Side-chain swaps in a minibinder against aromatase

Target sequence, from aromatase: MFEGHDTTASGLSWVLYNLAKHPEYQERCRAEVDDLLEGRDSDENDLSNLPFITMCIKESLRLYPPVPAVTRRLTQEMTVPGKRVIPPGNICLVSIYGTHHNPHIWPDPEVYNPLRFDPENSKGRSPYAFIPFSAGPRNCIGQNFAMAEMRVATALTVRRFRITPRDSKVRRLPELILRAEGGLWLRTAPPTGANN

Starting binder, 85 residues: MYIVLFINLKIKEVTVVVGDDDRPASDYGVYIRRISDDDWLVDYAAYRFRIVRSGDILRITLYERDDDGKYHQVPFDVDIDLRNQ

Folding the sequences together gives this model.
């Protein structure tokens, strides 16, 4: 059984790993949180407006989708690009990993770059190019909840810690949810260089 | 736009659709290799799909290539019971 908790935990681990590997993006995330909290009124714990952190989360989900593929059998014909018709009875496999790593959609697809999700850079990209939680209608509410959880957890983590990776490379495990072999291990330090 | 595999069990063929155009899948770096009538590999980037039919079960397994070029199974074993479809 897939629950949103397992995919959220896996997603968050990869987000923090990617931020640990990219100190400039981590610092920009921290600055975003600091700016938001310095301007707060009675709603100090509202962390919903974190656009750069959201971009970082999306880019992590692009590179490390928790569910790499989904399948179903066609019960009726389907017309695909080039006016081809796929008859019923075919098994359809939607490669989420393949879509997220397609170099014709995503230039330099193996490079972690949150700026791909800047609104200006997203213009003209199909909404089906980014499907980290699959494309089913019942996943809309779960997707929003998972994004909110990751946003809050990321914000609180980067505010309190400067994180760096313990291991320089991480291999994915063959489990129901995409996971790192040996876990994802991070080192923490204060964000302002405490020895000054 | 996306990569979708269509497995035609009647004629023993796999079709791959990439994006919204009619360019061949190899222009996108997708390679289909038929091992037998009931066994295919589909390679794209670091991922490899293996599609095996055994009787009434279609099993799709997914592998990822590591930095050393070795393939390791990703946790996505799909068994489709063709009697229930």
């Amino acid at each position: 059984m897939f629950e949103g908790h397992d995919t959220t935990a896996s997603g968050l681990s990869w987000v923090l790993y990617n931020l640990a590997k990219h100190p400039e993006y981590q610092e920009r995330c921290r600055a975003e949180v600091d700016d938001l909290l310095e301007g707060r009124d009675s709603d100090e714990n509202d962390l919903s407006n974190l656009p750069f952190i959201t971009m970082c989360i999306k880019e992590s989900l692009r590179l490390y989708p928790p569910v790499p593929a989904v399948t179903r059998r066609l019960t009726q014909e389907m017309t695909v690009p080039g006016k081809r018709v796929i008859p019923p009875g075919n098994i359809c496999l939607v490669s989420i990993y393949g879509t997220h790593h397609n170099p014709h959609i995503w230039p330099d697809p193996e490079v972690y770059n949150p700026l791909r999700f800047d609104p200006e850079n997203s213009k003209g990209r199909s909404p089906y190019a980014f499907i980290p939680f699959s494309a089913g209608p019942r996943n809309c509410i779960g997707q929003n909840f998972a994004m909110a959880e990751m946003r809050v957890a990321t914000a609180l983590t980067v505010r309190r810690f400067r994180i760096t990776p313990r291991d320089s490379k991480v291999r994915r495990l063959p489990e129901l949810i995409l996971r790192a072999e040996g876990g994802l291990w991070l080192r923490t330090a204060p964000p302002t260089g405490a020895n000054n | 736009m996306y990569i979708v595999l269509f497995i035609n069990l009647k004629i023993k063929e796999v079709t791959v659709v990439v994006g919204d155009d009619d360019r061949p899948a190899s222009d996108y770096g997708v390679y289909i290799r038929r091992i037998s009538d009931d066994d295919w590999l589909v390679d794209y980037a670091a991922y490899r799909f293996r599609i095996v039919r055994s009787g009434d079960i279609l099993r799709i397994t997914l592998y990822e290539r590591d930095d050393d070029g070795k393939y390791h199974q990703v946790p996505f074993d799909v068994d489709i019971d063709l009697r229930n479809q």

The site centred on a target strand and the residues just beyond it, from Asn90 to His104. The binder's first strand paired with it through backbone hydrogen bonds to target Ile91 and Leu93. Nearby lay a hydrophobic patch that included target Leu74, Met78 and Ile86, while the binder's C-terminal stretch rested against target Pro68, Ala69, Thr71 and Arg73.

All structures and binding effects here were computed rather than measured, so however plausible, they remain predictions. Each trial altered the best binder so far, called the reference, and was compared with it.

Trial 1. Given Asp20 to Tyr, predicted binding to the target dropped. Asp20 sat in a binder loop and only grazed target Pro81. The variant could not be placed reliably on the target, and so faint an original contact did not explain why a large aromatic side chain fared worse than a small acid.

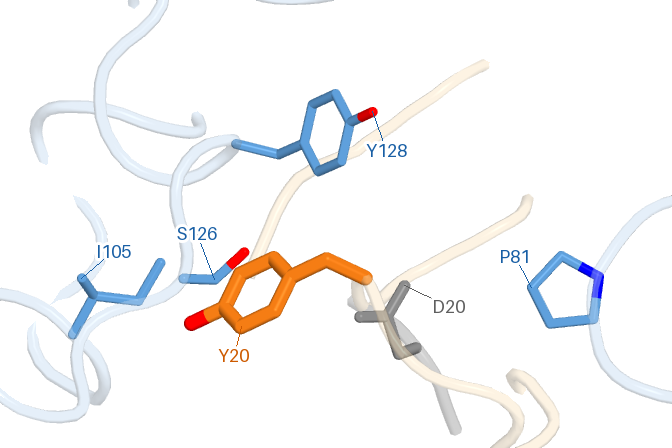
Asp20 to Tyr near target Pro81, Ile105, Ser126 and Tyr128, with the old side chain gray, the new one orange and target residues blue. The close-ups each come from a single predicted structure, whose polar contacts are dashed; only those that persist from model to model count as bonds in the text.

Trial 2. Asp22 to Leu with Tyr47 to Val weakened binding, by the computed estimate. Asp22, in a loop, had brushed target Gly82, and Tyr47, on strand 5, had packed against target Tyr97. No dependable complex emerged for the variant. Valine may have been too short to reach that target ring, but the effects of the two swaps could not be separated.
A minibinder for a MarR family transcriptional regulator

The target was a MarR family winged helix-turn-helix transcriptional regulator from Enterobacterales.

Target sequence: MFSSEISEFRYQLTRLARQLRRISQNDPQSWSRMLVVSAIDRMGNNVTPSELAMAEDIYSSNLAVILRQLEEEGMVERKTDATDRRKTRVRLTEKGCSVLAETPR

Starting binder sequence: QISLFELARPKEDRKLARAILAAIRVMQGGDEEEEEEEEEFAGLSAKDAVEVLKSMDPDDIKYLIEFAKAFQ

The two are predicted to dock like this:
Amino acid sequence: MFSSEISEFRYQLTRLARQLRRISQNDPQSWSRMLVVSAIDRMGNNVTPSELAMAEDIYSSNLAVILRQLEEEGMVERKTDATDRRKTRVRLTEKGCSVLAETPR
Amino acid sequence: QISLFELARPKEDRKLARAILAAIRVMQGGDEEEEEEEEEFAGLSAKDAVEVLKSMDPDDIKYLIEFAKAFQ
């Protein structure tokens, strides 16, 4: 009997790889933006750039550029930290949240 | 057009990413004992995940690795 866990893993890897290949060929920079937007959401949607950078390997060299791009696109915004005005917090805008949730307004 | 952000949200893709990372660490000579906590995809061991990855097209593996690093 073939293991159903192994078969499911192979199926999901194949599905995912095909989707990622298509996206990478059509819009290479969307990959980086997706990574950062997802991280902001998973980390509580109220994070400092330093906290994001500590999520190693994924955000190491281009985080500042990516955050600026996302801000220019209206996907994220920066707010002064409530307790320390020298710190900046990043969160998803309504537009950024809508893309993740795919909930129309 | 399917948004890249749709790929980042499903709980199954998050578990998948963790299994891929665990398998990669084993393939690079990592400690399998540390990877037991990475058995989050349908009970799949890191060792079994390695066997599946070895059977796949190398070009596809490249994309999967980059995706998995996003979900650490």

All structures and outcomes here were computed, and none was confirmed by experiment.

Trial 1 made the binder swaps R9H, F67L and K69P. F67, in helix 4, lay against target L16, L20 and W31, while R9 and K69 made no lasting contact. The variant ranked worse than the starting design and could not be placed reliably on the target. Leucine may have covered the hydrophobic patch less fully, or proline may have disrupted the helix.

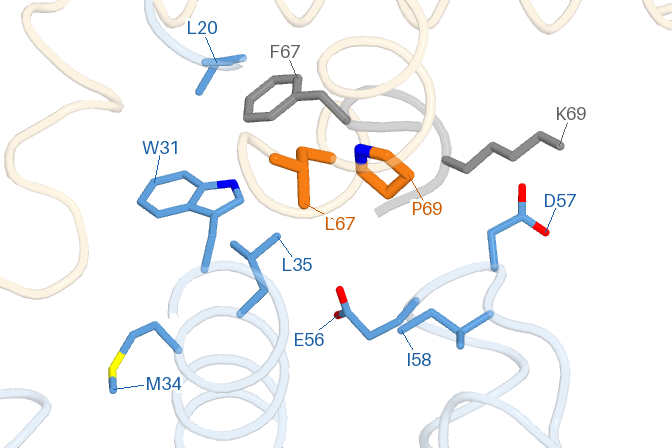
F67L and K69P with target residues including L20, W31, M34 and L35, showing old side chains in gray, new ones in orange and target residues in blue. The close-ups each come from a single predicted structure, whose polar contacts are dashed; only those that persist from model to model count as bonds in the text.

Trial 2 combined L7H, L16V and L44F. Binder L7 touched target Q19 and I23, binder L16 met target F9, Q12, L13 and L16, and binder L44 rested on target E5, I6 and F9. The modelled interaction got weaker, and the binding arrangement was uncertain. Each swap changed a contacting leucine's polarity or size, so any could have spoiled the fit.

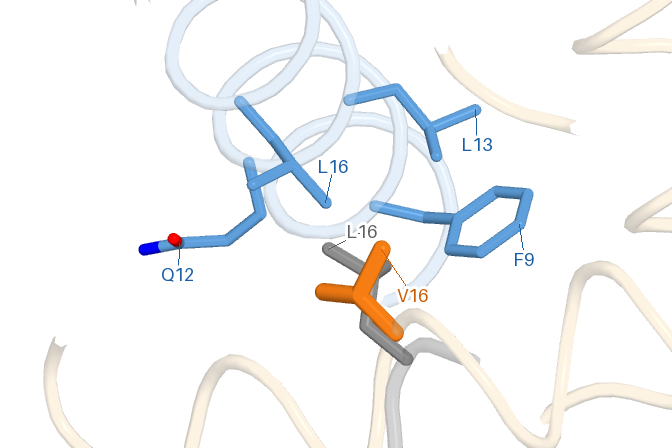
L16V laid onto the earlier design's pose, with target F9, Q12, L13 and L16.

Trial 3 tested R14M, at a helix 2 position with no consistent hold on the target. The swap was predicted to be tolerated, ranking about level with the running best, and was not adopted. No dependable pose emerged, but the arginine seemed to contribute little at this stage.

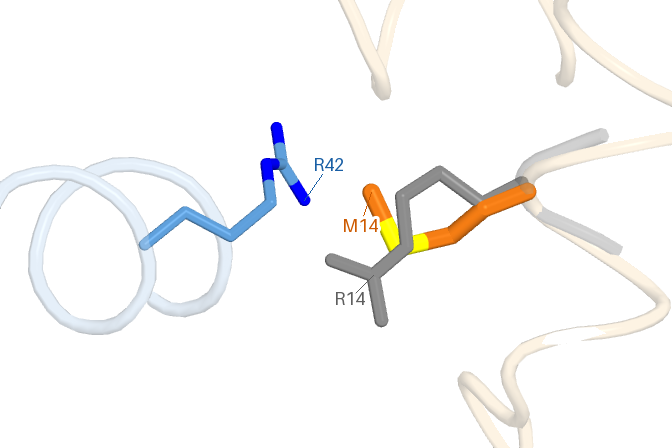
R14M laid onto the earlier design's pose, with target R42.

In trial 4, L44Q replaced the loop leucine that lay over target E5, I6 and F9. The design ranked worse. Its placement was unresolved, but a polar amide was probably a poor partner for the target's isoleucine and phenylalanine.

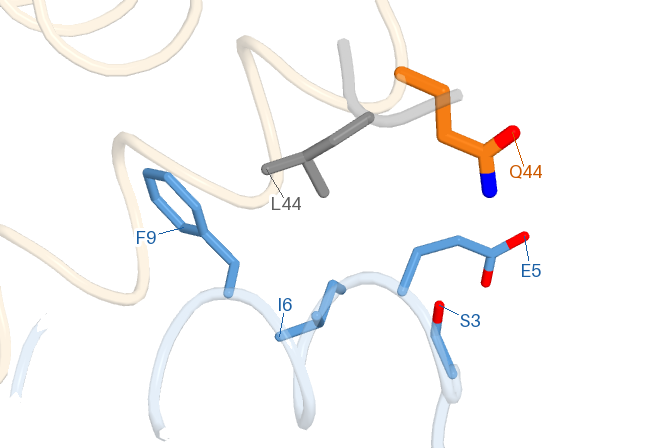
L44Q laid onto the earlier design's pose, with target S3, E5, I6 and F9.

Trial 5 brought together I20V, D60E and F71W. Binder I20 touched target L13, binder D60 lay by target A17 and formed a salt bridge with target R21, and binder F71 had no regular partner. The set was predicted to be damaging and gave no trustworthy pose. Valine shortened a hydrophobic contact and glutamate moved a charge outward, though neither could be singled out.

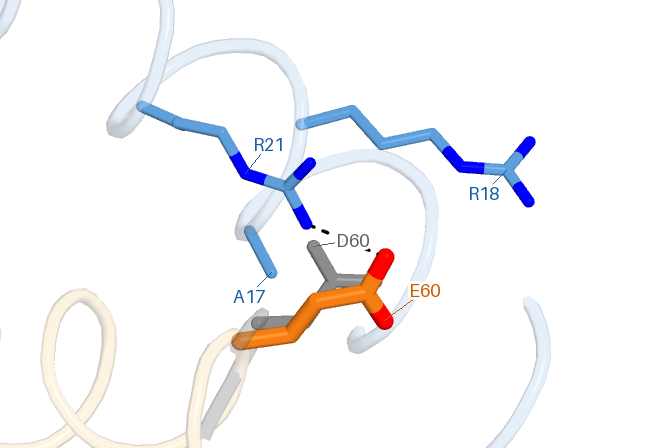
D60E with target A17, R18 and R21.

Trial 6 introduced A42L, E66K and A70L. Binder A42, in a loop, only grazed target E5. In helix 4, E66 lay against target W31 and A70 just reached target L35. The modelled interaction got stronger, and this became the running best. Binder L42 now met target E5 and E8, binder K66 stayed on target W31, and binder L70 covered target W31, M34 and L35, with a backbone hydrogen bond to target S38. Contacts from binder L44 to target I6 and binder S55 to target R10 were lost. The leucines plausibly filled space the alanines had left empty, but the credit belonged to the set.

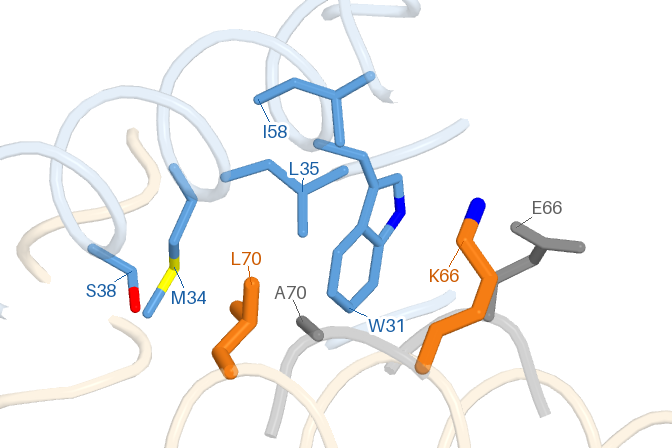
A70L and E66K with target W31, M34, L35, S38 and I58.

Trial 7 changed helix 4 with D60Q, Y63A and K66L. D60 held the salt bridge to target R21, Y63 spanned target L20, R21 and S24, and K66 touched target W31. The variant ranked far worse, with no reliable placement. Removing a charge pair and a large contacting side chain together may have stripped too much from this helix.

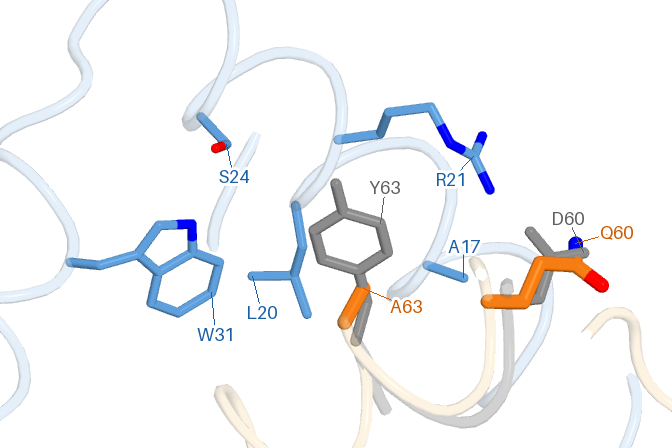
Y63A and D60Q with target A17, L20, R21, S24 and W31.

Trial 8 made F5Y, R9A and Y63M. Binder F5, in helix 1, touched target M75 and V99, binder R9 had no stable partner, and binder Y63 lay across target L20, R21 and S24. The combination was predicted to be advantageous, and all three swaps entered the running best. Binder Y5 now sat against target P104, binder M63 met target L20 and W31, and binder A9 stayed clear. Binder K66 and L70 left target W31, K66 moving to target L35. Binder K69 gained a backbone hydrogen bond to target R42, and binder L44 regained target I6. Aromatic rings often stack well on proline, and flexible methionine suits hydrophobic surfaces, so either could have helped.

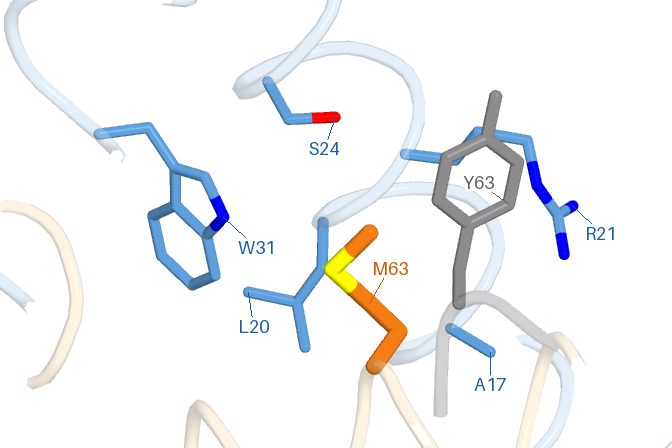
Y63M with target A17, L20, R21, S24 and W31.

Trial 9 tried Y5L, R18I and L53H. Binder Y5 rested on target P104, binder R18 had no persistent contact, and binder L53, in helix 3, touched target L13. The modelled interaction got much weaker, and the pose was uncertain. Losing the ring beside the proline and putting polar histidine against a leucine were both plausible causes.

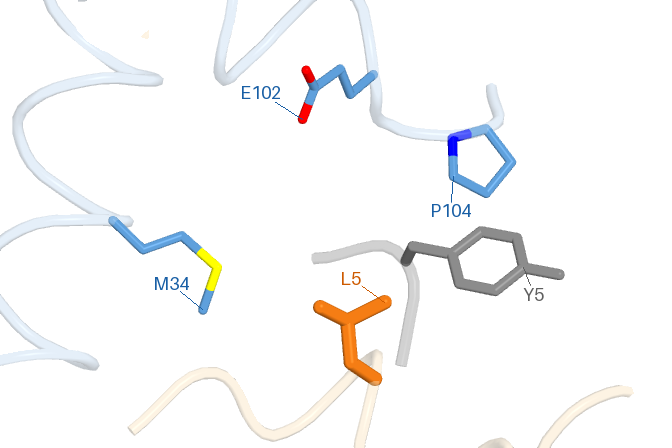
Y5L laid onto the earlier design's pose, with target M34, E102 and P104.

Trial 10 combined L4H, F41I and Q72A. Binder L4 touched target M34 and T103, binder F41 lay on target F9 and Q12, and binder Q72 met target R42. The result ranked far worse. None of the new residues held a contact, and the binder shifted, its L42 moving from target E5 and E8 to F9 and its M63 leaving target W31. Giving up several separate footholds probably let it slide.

- TASK ITEM: The lines to return begin at the first line of the records and end at the line holding "Folding the sequences"; please return them exactly, including both, and nothing beyond.

- WRITTEN REPLY:
Side-chain swaps in a minibinder against aromatase

Target sequence, from aromatase: MFEGHDTTASGLSWVLYNLAKHPEYQERCRAEVDDLLEGRDSDENDLSNLPFITMCIKESLRLYPPVPAVTRRLTQEMTVPGKRVIPPGNICLVSIYGTHHNPHIWPDPEVYNPLRFDPENSKGRSPYAFIPFSAGPRNCIGQNFAMAEMRVATALTVRRFRITPRDSKVRRLPELILRAEGGLWLRTAPPTGANN

Starting binder, 85 residues: MYIVLFINLKIKEVTVVVGDDDRPASDYGVYIRRISDDDWLVDYAAYRFRIVRSGDILRITLYERDDDGKYHQVPFDVDIDLRNQ

Folding the sequences together gives this model.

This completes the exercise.